*What you need to do*.
Reproduce the listing below exactly. Pictures do not belong in the copy.

*Record extracts*.
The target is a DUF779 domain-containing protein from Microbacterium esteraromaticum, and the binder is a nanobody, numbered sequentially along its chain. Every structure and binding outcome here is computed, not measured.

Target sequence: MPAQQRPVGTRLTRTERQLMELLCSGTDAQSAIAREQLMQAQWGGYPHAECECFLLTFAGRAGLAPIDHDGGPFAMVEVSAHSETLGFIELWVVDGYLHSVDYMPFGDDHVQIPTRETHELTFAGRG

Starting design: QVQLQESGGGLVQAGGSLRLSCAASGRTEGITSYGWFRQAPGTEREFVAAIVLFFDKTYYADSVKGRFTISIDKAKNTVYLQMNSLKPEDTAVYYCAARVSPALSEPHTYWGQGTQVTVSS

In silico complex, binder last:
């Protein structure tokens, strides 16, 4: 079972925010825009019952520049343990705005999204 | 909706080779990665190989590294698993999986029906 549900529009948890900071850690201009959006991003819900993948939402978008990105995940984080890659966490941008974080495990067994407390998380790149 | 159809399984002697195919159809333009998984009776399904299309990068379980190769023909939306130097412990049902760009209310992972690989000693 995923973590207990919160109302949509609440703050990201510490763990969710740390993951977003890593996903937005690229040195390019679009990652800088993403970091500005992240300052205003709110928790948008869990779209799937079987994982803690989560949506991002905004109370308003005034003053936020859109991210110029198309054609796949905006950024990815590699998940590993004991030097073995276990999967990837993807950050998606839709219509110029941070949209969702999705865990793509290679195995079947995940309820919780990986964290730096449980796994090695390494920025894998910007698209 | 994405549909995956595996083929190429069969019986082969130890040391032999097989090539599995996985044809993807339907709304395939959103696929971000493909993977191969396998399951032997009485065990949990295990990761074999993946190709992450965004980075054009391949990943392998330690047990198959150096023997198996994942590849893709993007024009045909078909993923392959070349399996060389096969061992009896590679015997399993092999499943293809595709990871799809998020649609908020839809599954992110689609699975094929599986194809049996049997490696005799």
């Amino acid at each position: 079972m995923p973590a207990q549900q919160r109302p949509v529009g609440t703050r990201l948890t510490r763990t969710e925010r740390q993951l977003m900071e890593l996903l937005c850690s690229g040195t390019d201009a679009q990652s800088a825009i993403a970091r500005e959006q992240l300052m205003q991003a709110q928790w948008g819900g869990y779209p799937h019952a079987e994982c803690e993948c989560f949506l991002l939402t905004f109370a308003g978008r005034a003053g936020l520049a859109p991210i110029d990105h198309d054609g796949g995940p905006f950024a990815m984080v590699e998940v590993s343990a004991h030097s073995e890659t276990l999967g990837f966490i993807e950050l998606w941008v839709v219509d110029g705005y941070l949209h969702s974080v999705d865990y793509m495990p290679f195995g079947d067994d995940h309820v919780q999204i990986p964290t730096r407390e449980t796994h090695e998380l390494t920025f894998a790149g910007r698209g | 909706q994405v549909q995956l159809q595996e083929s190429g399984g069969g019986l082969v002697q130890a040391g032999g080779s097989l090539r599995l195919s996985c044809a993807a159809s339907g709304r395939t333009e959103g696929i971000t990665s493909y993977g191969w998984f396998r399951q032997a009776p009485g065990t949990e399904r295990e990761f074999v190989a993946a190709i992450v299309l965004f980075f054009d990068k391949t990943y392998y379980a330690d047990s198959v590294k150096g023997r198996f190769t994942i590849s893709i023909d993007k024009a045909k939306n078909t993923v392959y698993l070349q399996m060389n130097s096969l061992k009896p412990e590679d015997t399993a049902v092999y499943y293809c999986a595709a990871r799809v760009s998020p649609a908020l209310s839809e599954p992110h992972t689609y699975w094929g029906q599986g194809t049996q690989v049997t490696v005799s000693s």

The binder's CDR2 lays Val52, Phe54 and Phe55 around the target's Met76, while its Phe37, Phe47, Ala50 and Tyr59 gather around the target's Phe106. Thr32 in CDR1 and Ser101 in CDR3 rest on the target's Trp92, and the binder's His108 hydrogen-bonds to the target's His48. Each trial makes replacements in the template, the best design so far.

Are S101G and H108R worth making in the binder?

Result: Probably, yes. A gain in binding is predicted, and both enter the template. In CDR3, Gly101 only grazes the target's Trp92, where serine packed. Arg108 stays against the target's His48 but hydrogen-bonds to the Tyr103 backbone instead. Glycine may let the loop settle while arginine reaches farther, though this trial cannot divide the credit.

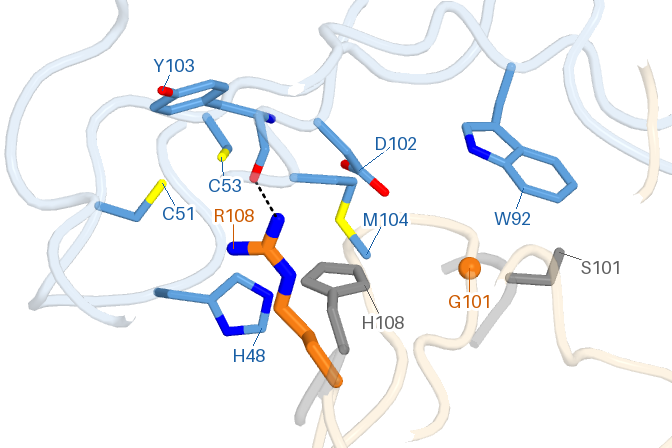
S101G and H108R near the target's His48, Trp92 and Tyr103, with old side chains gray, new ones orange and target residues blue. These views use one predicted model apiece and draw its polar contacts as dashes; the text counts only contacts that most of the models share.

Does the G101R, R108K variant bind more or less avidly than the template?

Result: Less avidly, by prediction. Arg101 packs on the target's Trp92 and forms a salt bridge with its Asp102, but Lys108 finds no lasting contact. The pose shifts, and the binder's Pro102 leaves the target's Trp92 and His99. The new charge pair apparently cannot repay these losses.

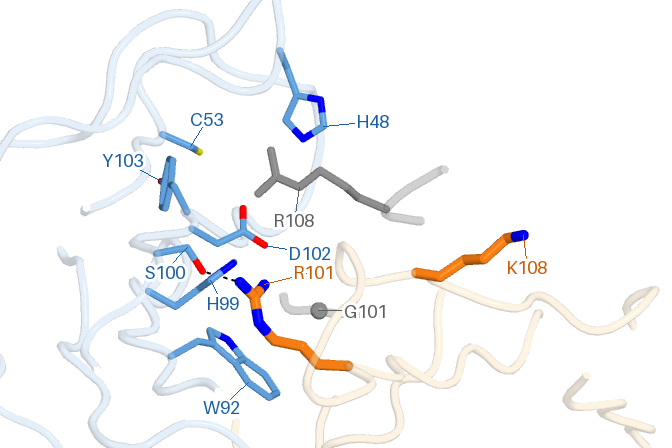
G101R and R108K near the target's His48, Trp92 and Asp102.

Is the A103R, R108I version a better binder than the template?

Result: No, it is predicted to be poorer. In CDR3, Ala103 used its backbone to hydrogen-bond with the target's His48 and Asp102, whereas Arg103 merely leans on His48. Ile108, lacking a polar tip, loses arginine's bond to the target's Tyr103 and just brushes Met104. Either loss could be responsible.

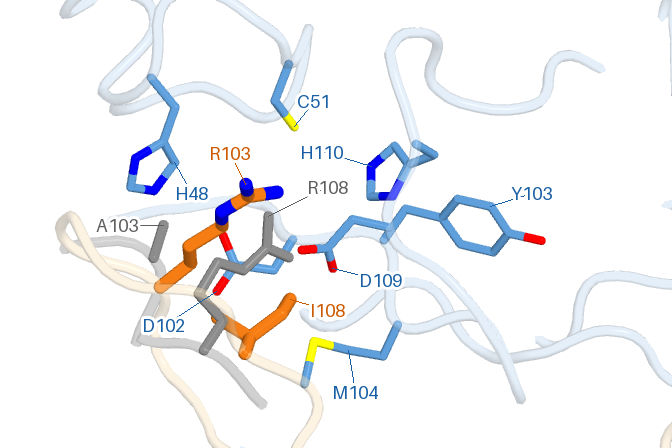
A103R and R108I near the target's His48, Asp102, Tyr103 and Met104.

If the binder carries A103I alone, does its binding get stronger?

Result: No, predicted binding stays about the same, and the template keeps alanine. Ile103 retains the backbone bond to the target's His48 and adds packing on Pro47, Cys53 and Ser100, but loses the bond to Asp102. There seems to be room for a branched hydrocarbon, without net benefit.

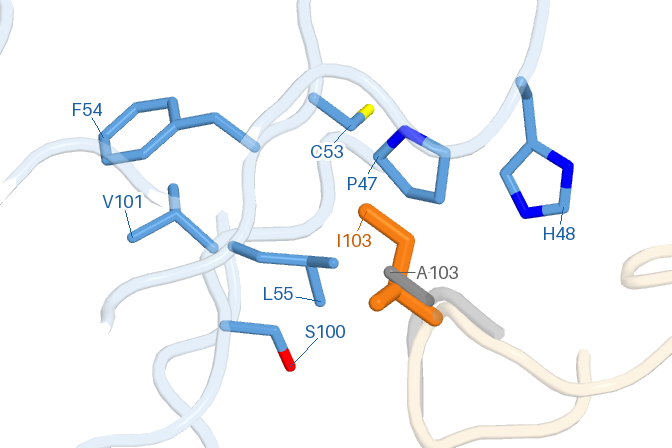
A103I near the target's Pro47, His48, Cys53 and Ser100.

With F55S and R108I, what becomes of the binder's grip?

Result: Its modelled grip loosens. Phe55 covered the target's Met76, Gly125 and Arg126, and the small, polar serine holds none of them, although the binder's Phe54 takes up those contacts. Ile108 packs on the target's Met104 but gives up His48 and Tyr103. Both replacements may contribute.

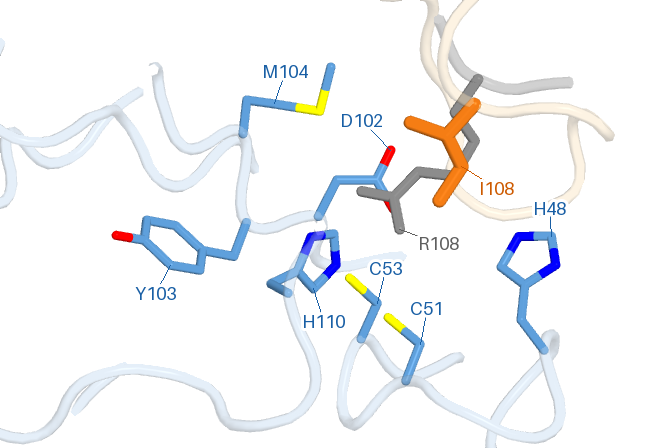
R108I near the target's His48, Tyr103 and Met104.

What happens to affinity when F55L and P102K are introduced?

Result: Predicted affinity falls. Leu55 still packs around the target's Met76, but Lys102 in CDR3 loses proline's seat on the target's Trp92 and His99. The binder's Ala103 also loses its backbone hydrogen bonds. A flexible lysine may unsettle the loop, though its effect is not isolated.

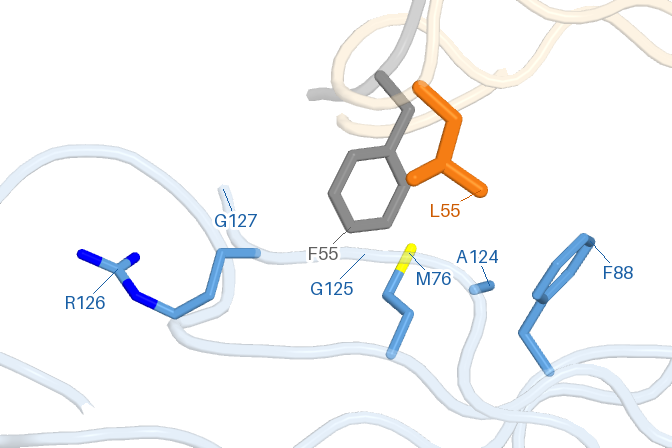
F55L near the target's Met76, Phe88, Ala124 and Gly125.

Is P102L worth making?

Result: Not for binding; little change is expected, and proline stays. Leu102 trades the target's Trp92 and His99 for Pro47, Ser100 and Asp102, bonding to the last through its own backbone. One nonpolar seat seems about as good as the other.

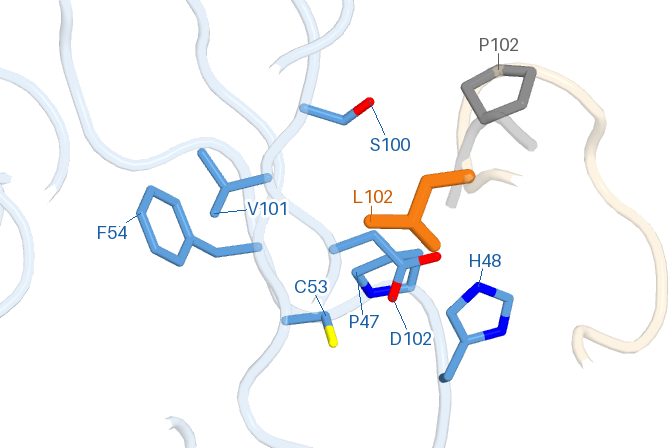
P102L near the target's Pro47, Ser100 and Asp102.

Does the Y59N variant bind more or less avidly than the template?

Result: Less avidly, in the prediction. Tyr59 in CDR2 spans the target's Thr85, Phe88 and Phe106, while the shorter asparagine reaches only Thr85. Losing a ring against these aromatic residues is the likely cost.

*Output*.
The target is a DUF779 domain-containing protein from Microbacterium esteraromaticum, and the binder is a nanobody, numbered sequentially along its chain. Every structure and binding outcome here is computed, not measured.

Target sequence: MPAQQRPVGTRLTRTERQLMELLCSGTDAQSAIAREQLMQAQWGGYPHAECECFLLTFAGRAGLAPIDHDGGPFAMVEVSAHSETLGFIELWVVDGYLHSVDYMPFGDDHVQIPTRETHELTFAGRG

Starting design: QVQLQESGGGLVQAGGSLRLSCAASGRTEGITSYGWFRQAPGTEREFVAAIVLFFDKTYYADSVKGRFTISIDKAKNTVYLQMNSLKPEDTAVYYCAARVSPALSEPHTYWGQGTQVTVSS

In silico complex, binder last:
């Protein structure tokens, strides 16, 4: 079972925010825009019952520049343990705005999204 | 909706080779990665190989590294698993999986029906 549900529009948890900071850690201009959006991003819900993948939402978008990105995940984080890659966490941008974080495990067994407390998380790149 | 159809399984002697195919159809333009998984009776399904299309990068379980190769023909939306130097412990049902760009209310992972690989000693 995923973590207990919160109302949509609440703050990201510490763990969710740390993951977003890593996903937005690229040195390019679009990652800088993403970091500005992240300052205003709110928790948008869990779209799937079987994982803690989560949506991002905004109370308003005034003053936020859109991210110029198309054609796949905006950024990815590699998940590993004991030097073995276990999967990837993807950050998606839709219509110029941070949209969702999705865990793509290679195995079947995940309820919780990986964290730096449980796994090695390494920025894998910007698209 | 994405549909995956595996083929190429069969019986082969130890040391032999097989090539599995996985044809993807339907709304395939959103696929971000493909993977191969396998399951032997009485065990949990295990990761074999993946190709992450965004980075054009391949990943392998330690047990198959150096023997198996994942590849893709993007024009045909078909993923392959070349399996060389096969061992009896590679015997399993092999499943293809595709990871799809998020649609908020839809599954992110689609699975094929599986194809049996049997490696005799």
């Amino acid at each position: 079972m995923p973590a207990q549900q919160r109302p949509v529009g609440t703050r990201l948890t510490r763990t969710e925010r740390q993951l977003m900071e890593l996903l937005c850690s690229g040195t390019d201009a679009q990652s800088a825009i993403a970091r500005e959006q992240l300052m205003q991003a709110q928790w948008g819900g869990y779209p799937h019952a079987e994982c803690e993948c989560f949506l991002l939402t905004f109370a308003g978008r005034a003053g936020l520049a859109p991210i110029d990105h198309d054609g796949g995940p905006f950024a990815m984080v590699e998940v590993s343990a004991h030097s073995e890659t276990l999967g990837f966490i993807e950050l998606w941008v839709v219509d110029g705005y941070l949209h969702s974080v999705d865990y793509m495990p290679f195995g079947d067994d995940h309820v919780q999204i990986p964290t730096r407390e449980t796994h090695e998380l390494t920025f894998a790149g910007r698209g | 909706q994405v549909q995956l159809q595996e083929s190429g399984g069969g019986l082969v002697q130890a040391g032999g080779s097989l090539r599995l195919s996985c044809a993807a159809s339907g709304r395939t333009e959103g696929i971000t990665s493909y993977g191969w998984f396998r399951q032997a009776p009485g065990t949990e399904r295990e990761f074999v190989a993946a190709i992450v299309l965004f980075f054009d990068k391949t990943y392998y379980a330690d047990s198959v590294k150096g023997r198996f190769t994942i590849s893709i023909d993007k024009a045909k939306n078909t993923v392959y698993l070349q399996m060389n130097s096969l061992k009896p412990e590679d015997t399993a049902v092999y499943y293809c999986a595709a990871r799809v760009s998020p649609a908020l209310s839809e599954p992110h992972t689609y699975w094929g029906q599986g194809t049996q690989v049997t490696v005799s000693s």

The binder's CDR2 lays Val52, Phe54 and Phe55 around the target's Met76, while its Phe37, Phe47, Ala50 and Tyr59 gather around the target's Phe106. Thr32 in CDR1 and Ser101 in CDR3 rest on the target's Trp92, and the binder's His108 hydrogen-bonds to the target's His48. Each trial makes replacements in the template, the best design so far.

Are S101G and H108R worth making in the binder?

Result: Probably, yes. A gain in binding is predicted, and both enter the template. In CDR3, Gly101 only grazes the target's Trp92, where serine packed. Arg108 stays against the target's His48 but hydrogen-bonds to the Tyr103 backbone instead. Glycine may let the loop settle while arginine reaches farther, though this trial cannot divide the credit.

S101G and H108R near the target's His48, Trp92 and Tyr103, with old side chains gray, new ones orange and target residues blue. These views use one predicted model apiece and draw its polar contacts as dashes; the text counts only contacts that most of the models share.

Does the G101R, R108K variant bind more or less avidly than the template?

Result: Less avidly, by prediction. Arg101 packs on the target's Trp92 and forms a salt bridge with its Asp102, but Lys108 finds no lasting contact. The pose shifts, and the binder's Pro102 leaves the target's Trp92 and His99. The new charge pair apparently cannot repay these losses.

G101R and R108K near the target's His48, Trp92 and Asp102.

Is the A103R, R108I version a better binder than the template?

Result: No, it is predicted to be poorer. In CDR3, Ala103 used its backbone to hydrogen-bond with the target's His48 and Asp102, whereas Arg103 merely leans on His48. Ile108, lacking a polar tip, loses arginine's bond to the target's Tyr103 and just brushes Met104. Either loss could be responsible.

A103R and R108I near the target's His48, Asp102, Tyr103 and Met104.

If the binder carries A103I alone, does its binding get stronger?

Result: No, predicted binding stays about the same, and the template keeps alanine. Ile103 retains the backbone bond to the target's His48 and adds packing on Pro47, Cys53 and Ser100, but loses the bond to Asp102. There seems to be room for a branched hydrocarbon, without net benefit.

A103I near the target's Pro47, His48, Cys53 and Ser100.

With F55S and R108I, what becomes of the binder's grip?

Result: Its modelled grip loosens. Phe55 covered the target's Met76, Gly125 and Arg126, and the small, polar serine holds none of them, although the binder's Phe54 takes up those contacts. Ile108 packs on the target's Met104 but gives up His48 and Tyr103. Both replacements may contribute.

R108I near the target's His48, Tyr103 and Met104.

What happens to affinity when F55L and P102K are introduced?

Result: Predicted affinity falls. Leu55 still packs around the target's Met76, but Lys102 in CDR3 loses proline's seat on the target's Trp92 and His99. The binder's Ala103 also loses its backbone hydrogen bonds. A flexible lysine may unsettle the loop, though its effect is not isolated.

F55L near the target's Met76, Phe88, Ala124 and Gly125.

Is P102L worth making?

Result: Not for binding; little change is expected, and proline stays. Leu102 trades the target's Trp92 and His99 for Pro47, Ser100 and Asp102, bonding to the last through its own backbone. One nonpolar seat seems about as good as the other.

P102L near the target's Pro47, Ser100 and Asp102.

Does the Y59N variant bind more or less avidly than the template?

Result: Less avidly, in the prediction. Tyr59 in CDR2 spans the target's Thr85, Phe88 and Phe106, while the shorter asparagine reaches only Thr85. Losing a ring against these aromatic residues is the likely cost.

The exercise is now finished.